Interpersonal skills are also integral to lab jobs. Labs can be stressful, with lots of tests done rapidly and with the same people over and over. If you can’t handle the guy across the table from you, it will greatly impact your job satisfaction and his. Learn how to get along in a fast-paced environment that requires lots of technical competence.
Also learn how to stay aware. Blissfully working away instead of noticing that mistake your coworker, who is quite stressed, is making could be quite bad.
Polish Up Your Chemist Credentials.
In fact, knowing chemical reactions can be pretty important. What happens if you are busy testing for one substance, and something else turns up? If you don’t recognize it, and therefore it passes you by, the testing agency will not be happy.
If you have the time and have been out of school for a while, why not take some short classes offered by a professional society or evening classes at the local university? These can go on the resume pretty fast. Someone who has recent lab work experience is valuable.
Studying on your own is also important. The pharmaceutical field is racing forward, with new discoveries every day. Forensics is also changing dramatically, and drug testing is in a constant struggle with people’s attempts to conceal their drug usage. It’s not just illegal drugs, either — look at alleged human growth hormones being consumed by athletes. Those substances are not illegal, yet the battle to test for them has been ever increasing. As a drug lab worker, you could be involved in testing for those. If you already know how to test for them when you apply for a job, you stand a much better chance of landing that job.
Be Thorough.
Lab work is painstaking. It’s easy to cut corners, but that always leads to disaster at some point. Mistakes in the lab, especially with drugs, can be fatal. Imagine tripping while holding that test tube full of something unknown or deadly. And imagine that blowing up into your face — whether it be illegal drugs (do you want to inhale a faceful of heroin?) or some untested new concoction.
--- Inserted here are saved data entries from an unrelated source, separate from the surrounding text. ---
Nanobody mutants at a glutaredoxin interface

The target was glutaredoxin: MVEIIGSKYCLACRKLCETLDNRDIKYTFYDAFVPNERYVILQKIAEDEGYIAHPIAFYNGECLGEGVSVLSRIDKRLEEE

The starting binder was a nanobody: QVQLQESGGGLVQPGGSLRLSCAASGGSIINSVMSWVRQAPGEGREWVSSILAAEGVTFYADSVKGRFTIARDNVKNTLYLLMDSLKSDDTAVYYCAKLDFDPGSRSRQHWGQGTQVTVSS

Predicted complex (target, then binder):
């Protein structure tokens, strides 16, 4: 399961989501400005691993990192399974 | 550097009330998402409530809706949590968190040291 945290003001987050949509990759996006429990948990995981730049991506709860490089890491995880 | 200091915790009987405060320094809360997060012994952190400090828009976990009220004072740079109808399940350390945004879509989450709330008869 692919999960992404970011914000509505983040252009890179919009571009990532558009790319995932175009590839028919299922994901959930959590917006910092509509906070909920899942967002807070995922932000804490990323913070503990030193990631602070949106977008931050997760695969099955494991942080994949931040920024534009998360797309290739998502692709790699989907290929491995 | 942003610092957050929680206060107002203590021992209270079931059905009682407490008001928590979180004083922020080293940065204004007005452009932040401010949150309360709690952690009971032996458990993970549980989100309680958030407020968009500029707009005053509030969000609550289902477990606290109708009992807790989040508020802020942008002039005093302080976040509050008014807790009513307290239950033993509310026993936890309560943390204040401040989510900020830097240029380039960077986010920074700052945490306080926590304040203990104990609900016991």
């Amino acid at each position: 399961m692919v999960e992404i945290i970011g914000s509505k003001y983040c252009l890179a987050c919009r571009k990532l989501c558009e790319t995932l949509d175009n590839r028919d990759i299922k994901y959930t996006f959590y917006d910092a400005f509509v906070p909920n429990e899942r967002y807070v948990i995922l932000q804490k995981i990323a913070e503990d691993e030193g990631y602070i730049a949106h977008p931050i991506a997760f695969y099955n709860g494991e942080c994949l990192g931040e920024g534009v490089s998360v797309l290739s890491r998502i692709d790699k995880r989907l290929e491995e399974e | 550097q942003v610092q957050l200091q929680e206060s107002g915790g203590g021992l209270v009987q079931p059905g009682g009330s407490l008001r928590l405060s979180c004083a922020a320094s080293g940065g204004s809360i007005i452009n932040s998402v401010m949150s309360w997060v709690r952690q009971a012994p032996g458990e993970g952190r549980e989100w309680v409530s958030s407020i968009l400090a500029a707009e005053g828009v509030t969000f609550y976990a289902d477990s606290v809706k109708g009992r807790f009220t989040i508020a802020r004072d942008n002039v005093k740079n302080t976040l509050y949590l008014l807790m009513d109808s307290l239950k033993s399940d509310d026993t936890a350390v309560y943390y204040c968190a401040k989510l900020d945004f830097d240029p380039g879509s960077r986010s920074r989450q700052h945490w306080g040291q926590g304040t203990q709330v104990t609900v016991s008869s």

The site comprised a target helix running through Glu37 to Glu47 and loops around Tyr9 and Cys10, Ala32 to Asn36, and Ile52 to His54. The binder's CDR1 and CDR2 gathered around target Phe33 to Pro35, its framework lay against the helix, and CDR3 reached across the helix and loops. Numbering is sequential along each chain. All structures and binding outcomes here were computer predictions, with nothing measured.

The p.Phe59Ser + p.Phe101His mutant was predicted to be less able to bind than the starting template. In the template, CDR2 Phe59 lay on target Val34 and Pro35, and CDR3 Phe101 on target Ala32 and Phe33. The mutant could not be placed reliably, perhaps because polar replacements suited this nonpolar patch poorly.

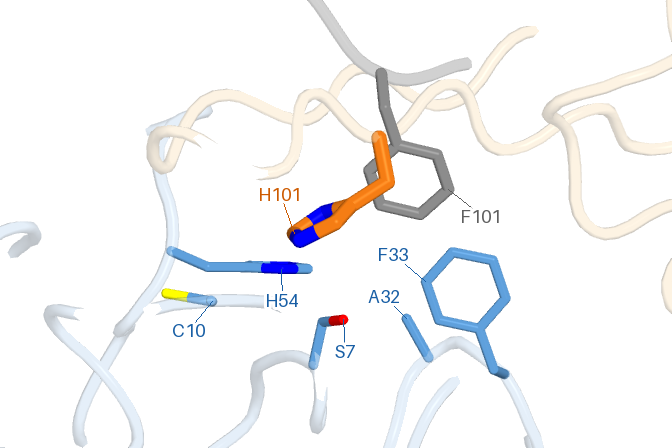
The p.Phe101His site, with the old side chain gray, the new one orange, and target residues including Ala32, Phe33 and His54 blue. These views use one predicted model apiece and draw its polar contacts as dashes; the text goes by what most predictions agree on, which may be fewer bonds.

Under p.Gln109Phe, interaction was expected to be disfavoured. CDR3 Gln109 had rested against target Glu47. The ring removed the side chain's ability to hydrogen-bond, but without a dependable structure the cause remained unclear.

It’s also important to document what you have done! In criminal testing environments the chain of custody is quite important, especially if it becomes part of the controversy at trial. You don’t want to have your procedures accused of being tainted in some fashion. It’s simple evidence handling, and if you blow a case, well…not so good on the resume.
For company drug labs it’s also important to have good, thorough records. Being able to retrace what you did is vital, just in case you produce either something particularly toxic and noxious or the first drug to cure cancer.
For drug testing labs mixing up samples is never a good idea, yet it’s easy to do if you are not thorough. Plus, following the procedures inaccurately undermines your results.
Use a Targeted Resume.
Since there are lots of drug lab jobs, use a targeted resume when you’re applying for one. If you think about it, the resume of someone looking to become a forensic lab worker will look very different from that of someone applying to research the effects of Viagra on rats.
Don’t forget to network! Maybe your good buddy Phil who helped you with that great liquid nitrogen trick you two pulled off in school knows of a job opening.
Best of luck in your job search, and may you end up with the test tubes a-bubbling!